> _Exercise requirements_
Copy each line below in which the string "QVQLQESGGGLVQAGGSLRLSCAASRSLSNVIIMNWYRQPPGMQRELVATIKSGGSTTYADSVKGRFTISRDRARNTVYLQMNSLKPEDTGVYYCNALENIGGPDNMELYWGQGTQVTVSS" occurs.

> _Provided material_
• • • • •

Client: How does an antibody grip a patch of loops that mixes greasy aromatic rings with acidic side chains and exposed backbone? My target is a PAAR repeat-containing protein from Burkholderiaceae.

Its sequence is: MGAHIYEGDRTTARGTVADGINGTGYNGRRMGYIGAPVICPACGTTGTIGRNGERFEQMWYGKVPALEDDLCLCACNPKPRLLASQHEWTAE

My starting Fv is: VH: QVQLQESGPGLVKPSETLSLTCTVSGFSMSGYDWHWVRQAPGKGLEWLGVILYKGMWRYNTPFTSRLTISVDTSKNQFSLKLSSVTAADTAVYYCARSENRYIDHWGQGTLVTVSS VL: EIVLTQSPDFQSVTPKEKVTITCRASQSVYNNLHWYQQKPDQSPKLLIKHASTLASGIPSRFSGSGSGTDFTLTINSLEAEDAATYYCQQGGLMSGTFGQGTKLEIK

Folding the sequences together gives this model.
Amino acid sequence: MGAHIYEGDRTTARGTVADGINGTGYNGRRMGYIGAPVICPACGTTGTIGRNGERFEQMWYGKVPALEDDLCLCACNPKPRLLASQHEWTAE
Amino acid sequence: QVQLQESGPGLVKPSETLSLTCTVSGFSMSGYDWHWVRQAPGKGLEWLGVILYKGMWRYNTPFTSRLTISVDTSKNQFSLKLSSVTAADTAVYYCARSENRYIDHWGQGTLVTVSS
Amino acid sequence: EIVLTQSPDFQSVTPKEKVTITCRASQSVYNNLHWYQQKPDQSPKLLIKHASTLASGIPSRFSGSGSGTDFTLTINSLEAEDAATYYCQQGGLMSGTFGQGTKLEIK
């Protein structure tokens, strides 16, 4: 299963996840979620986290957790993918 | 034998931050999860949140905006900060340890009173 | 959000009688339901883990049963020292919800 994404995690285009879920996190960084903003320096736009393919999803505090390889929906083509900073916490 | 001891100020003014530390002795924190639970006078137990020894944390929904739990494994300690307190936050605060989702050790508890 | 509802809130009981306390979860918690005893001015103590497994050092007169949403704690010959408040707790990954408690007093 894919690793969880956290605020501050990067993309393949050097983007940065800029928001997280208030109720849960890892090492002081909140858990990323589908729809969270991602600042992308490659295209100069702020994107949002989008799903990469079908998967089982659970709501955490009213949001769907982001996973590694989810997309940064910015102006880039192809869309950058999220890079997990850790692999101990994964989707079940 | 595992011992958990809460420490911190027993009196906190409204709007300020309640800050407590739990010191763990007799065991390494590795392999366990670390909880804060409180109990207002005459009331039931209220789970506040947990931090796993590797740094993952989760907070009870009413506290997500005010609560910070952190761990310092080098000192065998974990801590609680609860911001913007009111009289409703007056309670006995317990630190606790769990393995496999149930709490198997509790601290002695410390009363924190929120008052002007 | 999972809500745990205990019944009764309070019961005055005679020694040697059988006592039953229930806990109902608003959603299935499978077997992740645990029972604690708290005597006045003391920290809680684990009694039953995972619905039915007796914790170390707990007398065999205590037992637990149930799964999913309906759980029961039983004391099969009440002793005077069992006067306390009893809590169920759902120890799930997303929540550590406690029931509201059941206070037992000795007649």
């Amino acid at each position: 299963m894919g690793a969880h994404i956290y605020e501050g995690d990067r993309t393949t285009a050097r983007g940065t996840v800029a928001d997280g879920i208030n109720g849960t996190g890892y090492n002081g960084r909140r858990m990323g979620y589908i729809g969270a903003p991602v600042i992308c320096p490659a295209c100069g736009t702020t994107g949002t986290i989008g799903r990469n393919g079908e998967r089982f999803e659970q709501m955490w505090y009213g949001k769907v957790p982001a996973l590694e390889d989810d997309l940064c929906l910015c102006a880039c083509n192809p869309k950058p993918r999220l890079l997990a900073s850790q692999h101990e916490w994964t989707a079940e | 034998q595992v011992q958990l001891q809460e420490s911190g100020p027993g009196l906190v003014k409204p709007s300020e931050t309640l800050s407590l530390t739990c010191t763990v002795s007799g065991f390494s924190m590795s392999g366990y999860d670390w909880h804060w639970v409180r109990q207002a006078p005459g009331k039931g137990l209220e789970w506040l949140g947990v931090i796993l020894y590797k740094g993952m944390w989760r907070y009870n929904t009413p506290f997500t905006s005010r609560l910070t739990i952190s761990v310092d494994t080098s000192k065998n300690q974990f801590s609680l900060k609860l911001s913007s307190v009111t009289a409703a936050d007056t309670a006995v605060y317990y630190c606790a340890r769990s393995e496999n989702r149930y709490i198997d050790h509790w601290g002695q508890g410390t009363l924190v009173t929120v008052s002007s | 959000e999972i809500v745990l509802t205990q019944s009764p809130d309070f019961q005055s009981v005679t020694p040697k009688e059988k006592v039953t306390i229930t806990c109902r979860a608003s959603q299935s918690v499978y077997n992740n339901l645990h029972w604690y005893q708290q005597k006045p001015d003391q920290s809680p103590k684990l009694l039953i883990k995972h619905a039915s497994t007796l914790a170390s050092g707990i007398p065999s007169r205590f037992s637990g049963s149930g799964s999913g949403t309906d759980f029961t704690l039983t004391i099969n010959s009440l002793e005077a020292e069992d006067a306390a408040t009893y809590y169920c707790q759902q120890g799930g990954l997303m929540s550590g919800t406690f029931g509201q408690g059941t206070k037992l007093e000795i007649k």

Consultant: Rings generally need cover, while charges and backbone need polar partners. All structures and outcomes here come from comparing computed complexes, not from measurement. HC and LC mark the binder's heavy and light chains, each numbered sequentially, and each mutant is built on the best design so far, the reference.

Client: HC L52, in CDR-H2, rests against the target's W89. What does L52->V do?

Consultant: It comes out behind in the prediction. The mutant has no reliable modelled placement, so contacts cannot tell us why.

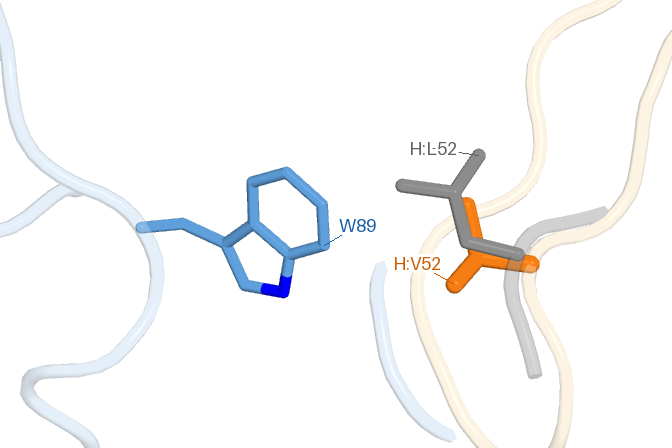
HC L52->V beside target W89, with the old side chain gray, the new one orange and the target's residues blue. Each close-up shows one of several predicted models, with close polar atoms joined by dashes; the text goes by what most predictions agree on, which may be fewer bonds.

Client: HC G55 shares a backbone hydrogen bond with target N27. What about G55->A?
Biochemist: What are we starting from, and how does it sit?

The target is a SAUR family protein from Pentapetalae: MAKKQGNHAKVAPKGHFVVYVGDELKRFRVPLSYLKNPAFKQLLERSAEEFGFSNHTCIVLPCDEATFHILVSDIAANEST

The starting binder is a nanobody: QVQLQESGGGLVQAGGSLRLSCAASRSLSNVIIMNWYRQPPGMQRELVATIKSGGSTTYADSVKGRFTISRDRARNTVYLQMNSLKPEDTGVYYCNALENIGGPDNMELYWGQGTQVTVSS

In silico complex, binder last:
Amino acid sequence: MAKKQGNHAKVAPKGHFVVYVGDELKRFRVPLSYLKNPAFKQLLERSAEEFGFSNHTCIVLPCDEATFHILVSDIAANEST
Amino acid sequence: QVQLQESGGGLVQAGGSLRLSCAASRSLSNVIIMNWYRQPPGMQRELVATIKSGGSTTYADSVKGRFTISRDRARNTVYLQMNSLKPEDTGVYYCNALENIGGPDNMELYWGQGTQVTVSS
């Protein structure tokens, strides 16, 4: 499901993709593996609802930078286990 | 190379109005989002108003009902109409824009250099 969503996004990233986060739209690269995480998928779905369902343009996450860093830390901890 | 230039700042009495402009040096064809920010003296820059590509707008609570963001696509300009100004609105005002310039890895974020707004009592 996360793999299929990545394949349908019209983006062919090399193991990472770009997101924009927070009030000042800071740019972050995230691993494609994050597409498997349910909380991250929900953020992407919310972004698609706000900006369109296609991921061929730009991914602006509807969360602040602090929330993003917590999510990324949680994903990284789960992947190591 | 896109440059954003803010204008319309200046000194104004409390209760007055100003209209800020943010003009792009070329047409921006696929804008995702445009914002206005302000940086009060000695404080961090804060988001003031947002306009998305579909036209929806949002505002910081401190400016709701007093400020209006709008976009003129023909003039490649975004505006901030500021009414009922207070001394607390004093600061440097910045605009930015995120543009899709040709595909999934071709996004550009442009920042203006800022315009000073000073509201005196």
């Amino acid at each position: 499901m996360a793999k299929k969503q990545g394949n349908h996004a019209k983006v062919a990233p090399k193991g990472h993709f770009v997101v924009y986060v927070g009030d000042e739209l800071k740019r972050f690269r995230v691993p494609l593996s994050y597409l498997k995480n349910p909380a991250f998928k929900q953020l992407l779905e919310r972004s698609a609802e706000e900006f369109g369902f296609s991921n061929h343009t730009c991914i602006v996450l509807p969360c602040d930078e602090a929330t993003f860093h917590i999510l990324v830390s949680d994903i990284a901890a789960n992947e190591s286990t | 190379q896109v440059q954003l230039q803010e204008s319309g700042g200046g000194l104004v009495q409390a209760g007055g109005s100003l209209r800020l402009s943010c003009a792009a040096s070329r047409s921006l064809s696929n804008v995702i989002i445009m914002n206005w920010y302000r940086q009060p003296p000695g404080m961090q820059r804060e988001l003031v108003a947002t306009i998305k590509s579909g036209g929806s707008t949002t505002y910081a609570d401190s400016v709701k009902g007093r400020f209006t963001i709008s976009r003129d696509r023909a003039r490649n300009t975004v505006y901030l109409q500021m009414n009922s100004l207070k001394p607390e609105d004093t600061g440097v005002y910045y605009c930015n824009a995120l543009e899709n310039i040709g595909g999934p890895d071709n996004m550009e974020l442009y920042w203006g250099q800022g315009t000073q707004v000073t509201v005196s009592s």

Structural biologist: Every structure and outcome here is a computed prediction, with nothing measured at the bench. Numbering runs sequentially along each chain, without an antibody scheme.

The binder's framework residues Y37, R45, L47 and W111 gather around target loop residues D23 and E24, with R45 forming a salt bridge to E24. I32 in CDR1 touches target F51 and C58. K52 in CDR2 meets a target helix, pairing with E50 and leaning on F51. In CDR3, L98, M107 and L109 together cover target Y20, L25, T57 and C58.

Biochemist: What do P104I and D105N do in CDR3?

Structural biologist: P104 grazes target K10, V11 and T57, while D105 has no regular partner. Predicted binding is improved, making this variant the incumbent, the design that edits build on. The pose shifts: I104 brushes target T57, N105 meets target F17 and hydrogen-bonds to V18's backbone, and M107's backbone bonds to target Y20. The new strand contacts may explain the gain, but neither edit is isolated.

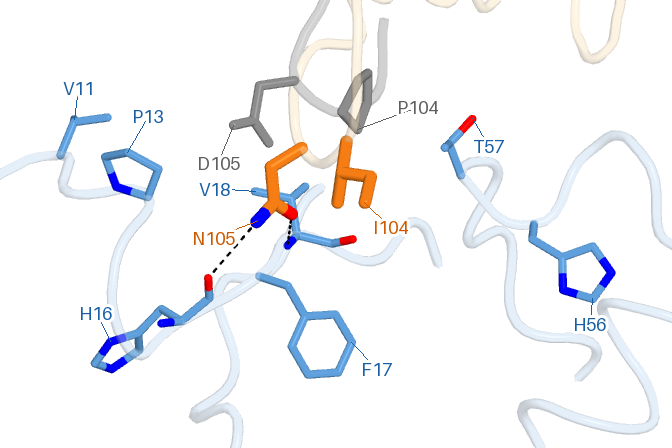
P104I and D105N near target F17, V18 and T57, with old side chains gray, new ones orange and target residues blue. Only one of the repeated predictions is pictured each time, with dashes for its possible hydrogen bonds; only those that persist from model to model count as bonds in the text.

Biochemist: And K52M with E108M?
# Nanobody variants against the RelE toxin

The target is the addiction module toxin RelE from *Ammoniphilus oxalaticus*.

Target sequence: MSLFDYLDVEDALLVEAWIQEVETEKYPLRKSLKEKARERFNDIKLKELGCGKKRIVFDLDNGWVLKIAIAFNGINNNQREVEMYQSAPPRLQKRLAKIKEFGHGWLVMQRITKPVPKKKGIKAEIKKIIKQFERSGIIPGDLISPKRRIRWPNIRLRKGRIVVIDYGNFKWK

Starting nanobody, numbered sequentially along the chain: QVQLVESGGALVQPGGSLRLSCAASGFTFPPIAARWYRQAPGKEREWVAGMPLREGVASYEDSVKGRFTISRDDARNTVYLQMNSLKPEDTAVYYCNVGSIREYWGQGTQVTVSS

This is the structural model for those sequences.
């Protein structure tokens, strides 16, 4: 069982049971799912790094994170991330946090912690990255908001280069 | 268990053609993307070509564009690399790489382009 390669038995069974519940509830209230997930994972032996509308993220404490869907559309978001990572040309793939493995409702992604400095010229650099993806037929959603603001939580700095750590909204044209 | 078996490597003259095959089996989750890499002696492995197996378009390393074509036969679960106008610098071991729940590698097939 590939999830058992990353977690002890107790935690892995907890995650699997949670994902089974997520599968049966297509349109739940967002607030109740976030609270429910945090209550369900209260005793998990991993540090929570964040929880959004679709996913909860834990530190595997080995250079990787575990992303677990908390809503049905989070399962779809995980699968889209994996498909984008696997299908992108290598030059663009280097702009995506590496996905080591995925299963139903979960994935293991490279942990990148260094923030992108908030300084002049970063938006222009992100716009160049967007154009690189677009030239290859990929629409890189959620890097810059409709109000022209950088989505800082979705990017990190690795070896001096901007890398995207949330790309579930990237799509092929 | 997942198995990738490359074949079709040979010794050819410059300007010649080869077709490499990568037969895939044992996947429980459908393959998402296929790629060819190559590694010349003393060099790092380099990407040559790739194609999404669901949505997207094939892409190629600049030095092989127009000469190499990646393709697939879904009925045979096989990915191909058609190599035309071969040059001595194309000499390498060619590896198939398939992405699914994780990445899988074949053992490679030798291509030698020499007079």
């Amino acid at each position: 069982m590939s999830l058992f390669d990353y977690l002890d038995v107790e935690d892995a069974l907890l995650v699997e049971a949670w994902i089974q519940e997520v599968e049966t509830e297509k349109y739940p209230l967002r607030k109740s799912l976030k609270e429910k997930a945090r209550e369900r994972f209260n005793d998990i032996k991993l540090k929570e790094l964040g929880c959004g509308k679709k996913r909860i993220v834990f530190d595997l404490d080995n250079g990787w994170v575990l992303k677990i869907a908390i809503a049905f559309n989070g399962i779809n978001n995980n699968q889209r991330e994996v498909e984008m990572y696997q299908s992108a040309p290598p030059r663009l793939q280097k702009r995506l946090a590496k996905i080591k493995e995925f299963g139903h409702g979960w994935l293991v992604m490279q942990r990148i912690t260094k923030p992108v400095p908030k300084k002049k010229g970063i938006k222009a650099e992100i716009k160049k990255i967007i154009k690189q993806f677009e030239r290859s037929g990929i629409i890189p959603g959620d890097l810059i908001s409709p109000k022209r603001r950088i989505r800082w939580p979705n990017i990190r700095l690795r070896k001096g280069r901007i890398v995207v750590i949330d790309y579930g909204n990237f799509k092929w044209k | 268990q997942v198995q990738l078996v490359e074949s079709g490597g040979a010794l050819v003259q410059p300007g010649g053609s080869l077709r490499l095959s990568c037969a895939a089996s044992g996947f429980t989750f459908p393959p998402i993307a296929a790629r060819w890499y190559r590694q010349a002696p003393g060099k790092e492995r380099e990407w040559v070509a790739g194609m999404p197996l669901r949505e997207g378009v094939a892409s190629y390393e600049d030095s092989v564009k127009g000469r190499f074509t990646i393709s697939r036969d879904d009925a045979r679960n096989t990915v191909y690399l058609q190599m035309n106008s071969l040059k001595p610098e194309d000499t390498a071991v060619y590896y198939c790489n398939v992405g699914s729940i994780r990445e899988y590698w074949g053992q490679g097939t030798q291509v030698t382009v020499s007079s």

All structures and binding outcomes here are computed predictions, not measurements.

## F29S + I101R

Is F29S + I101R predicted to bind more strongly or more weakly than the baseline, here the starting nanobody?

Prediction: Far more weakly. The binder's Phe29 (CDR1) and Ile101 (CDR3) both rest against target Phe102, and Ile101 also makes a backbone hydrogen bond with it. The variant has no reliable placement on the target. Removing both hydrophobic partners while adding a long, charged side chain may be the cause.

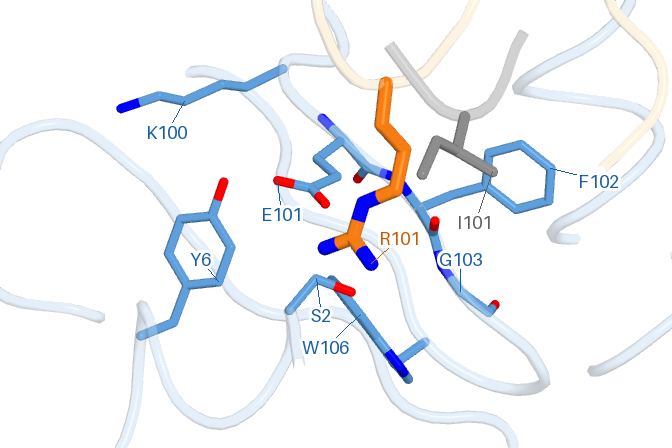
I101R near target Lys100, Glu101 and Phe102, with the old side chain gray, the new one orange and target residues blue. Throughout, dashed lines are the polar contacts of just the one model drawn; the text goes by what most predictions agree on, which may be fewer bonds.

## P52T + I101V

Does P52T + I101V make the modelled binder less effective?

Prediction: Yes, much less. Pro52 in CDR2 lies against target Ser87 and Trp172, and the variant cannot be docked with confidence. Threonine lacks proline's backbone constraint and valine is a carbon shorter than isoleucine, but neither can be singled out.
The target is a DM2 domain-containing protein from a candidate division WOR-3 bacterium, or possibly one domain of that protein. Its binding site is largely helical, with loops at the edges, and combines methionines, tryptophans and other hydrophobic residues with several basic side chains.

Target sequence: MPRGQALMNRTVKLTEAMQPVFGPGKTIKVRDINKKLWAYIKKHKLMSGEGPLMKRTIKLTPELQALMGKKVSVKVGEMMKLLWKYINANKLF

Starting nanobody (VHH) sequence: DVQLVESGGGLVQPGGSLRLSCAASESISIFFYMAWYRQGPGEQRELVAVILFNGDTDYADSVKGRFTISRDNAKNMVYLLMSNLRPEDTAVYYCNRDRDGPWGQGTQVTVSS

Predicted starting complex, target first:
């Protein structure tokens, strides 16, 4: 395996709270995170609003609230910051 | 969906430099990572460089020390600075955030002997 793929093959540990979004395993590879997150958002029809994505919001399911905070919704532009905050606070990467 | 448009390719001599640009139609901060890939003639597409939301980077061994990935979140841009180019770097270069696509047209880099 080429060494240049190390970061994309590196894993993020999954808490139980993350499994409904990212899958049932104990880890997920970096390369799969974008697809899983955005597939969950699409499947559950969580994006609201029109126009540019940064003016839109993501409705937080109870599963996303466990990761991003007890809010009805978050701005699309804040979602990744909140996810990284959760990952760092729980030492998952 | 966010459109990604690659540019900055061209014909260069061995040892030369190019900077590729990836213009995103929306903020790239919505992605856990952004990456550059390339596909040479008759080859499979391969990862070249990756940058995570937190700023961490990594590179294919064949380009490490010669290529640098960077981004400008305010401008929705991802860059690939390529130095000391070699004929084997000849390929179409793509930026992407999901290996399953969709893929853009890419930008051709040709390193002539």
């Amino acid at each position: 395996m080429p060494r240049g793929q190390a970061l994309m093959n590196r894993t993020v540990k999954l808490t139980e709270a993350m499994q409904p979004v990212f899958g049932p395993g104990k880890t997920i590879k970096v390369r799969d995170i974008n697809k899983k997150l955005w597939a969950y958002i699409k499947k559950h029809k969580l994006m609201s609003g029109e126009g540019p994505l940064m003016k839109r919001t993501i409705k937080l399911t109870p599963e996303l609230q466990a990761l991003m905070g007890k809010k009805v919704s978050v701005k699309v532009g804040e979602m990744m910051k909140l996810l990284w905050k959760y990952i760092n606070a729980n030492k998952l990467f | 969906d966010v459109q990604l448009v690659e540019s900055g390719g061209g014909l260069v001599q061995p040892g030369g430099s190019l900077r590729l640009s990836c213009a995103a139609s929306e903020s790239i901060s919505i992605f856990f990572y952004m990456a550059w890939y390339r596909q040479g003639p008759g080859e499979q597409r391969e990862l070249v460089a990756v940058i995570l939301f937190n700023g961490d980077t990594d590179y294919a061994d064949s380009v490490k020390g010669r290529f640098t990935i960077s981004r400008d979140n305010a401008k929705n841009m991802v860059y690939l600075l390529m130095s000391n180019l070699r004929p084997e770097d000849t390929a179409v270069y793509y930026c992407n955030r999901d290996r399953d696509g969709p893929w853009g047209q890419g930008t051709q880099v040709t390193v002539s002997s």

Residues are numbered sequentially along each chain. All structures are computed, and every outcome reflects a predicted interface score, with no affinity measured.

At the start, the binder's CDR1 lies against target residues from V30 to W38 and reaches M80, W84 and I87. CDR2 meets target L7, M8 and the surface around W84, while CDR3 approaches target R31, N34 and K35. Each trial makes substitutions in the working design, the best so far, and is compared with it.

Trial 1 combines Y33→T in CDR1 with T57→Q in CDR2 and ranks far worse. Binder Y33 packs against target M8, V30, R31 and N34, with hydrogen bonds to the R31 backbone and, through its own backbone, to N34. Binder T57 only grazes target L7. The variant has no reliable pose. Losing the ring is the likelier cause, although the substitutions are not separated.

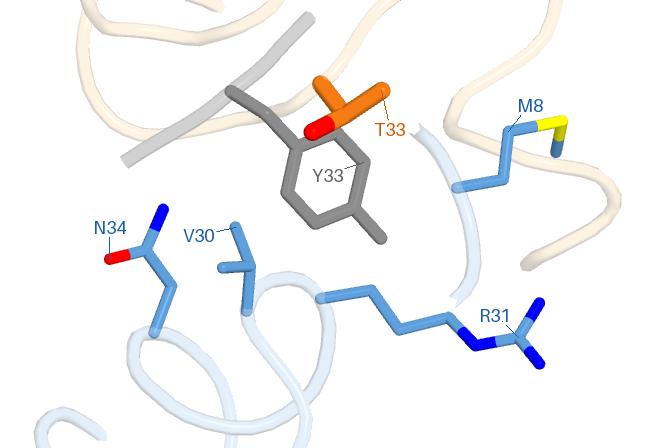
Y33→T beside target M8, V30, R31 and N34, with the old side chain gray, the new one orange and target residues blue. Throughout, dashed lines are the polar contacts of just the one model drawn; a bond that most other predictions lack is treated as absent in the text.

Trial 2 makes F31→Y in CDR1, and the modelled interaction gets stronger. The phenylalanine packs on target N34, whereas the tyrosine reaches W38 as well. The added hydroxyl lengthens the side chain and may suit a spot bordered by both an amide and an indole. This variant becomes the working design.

• • • • •

> _Answer box_
The starting binder is a nanobody: QVQLQESGGGLVQAGGSLRLSCAASRSLSNVIIMNWYRQPPGMQRELVATIKSGGSTTYADSVKGRFTISRDRARNTVYLQMNSLKPEDTGVYYCNALENIGGPDNMELYWGQGTQVTVSS
Amino acid sequence: QVQLQESGGGLVQAGGSLRLSCAASRSLSNVIIMNWYRQPPGMQRELVATIKSGGSTTYADSVKGRFTISRDRARNTVYLQMNSLKPEDTGVYYCNALENIGGPDNMELYWGQGTQVTVSS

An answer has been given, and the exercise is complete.